New Melones Dam - Controversy

Controversy

"The New Melones Dam was one of the last of its kind. Although proclamations that dam building no longer occurs in the United States are not completely true, it is true that no structure as large or as significant has since been built on an American river. And since this date, virtually no structural modification to a river in this country has gone unopposed."
—from Dam Politics: Restoring America's Rivers, by William R. Lowry

New Melones Dam was not without its controversies, and was fiercely opposed by groups such as the Sierra Club and individuals – especially river runners – who saw the Stanislaus River canyon as having greater value than a reservoir. Another cause of concern was the unique ecology of the canyon, which included endemic species such as Banksula melones, the Melones cave harvestman. The controversy raged in courts for years, culminating on May 20, 1979, as New Melones Lake was already rising. On that day, Friends of the River founder Mark Dubois hiked into the reservoir site and chained himself to a boulder, forcing the USACE to either stop filling the lake or to drown him.

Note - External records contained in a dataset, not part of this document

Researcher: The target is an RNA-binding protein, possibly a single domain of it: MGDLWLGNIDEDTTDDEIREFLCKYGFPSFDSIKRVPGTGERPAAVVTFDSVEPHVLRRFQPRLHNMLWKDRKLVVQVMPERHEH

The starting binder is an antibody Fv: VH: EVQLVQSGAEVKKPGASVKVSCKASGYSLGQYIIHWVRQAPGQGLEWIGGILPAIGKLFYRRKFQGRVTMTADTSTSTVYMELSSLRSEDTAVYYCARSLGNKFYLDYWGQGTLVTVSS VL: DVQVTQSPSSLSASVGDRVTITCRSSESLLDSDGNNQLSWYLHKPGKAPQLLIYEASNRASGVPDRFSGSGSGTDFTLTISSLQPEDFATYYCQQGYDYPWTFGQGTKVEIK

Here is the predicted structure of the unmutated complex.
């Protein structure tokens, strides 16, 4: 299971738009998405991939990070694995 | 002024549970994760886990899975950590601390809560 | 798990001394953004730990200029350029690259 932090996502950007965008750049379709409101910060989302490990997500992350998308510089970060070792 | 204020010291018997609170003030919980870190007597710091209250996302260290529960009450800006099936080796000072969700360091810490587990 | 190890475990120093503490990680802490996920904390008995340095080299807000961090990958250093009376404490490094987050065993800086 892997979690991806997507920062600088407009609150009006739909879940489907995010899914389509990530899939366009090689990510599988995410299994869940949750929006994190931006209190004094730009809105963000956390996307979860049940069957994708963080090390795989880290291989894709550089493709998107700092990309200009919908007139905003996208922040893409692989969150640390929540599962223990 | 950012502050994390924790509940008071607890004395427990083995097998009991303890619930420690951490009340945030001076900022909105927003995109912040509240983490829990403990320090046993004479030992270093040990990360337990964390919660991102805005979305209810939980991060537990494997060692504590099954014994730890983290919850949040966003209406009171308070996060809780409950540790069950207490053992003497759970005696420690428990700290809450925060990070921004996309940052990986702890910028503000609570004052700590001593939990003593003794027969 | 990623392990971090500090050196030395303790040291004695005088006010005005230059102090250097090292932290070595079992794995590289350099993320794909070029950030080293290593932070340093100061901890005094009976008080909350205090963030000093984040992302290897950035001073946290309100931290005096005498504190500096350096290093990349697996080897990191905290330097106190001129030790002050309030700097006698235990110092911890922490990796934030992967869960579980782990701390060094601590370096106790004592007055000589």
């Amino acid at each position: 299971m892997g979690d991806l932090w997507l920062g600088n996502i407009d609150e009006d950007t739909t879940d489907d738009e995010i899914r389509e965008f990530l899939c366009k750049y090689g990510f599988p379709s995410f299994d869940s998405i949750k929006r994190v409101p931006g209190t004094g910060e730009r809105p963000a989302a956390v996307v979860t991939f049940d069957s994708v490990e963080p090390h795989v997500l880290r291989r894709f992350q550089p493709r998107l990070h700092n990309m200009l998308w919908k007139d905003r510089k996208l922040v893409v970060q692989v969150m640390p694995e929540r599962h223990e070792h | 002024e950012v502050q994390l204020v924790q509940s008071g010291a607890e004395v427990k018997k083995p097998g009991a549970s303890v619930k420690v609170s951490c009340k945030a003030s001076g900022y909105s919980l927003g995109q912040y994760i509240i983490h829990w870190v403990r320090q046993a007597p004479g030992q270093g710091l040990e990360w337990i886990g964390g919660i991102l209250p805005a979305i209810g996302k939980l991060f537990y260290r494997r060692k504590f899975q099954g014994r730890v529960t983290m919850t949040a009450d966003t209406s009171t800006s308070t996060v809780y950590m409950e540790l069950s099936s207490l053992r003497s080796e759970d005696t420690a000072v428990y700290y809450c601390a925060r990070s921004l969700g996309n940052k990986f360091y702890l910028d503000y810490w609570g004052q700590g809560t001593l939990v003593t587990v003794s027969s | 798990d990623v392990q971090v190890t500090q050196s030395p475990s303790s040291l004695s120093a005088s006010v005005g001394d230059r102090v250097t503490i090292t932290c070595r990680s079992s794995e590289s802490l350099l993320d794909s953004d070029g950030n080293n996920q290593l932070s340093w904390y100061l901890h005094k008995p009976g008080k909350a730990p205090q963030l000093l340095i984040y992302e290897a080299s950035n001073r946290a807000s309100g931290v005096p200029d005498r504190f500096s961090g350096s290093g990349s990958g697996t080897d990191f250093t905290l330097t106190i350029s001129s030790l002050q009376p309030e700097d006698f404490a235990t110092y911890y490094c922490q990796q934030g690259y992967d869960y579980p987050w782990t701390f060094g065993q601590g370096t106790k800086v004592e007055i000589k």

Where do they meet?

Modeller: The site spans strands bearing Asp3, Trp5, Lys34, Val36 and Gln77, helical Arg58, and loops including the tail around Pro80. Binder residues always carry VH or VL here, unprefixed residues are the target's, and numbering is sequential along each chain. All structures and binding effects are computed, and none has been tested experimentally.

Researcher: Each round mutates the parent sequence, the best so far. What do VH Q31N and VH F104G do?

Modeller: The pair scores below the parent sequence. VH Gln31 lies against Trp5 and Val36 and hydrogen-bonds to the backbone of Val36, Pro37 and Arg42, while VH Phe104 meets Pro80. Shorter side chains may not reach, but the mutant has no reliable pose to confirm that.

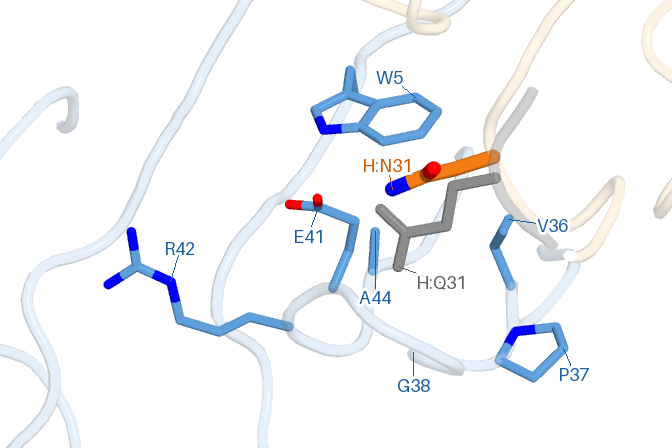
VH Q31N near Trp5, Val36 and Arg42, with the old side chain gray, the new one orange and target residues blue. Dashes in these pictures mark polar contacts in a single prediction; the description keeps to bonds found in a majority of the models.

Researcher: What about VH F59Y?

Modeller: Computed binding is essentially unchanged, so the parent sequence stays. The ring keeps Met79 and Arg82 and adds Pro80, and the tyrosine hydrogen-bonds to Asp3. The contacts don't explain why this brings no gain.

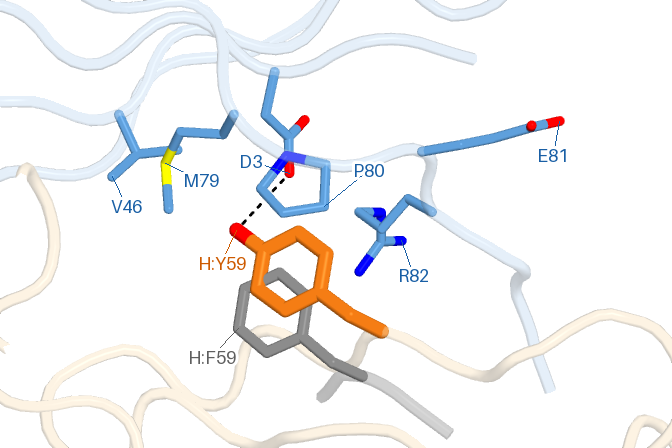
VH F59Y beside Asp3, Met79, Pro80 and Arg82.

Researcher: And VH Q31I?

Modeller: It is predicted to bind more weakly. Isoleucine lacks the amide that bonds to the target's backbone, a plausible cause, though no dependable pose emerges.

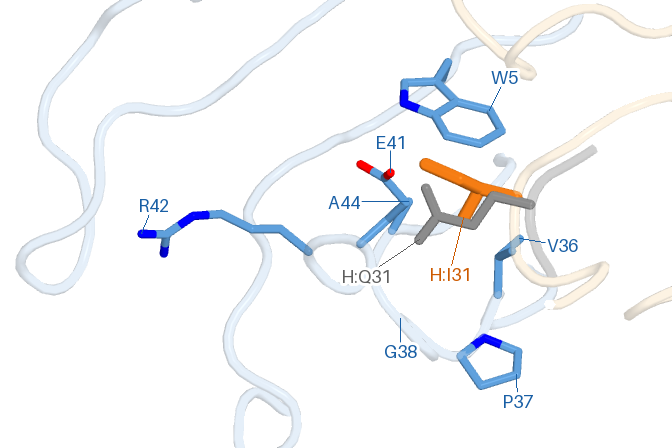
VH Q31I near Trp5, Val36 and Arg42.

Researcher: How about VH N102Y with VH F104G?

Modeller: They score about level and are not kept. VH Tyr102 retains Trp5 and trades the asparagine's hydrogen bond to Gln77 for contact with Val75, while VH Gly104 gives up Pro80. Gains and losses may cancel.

Dubois's actions won a temporary reprieve for the river above Parrott's Ferry Bridge, as the California State Water Resources Control Board set the limit for lake level at 844 ft (257 m) above sea level, corresponding to a storage capacity of 438,000 acre·ft (540,000 dam³). However, in 1982 a record snowmelt combined with heavy rains caused the Stanislaus River to flow into the reservoir at a rate much higher than it could be released from the dam. The water level passed the state limit on January 15 and by early 1983, the water had risen so high that it crested the dam's emergency spillway. In March 1983, the state lifted its original restriction on New Melones lake level. Nevertheless, the controversy over the dam greatly strengthened the environmental movement in California, and very few new large dams have been built in the state since New Melones.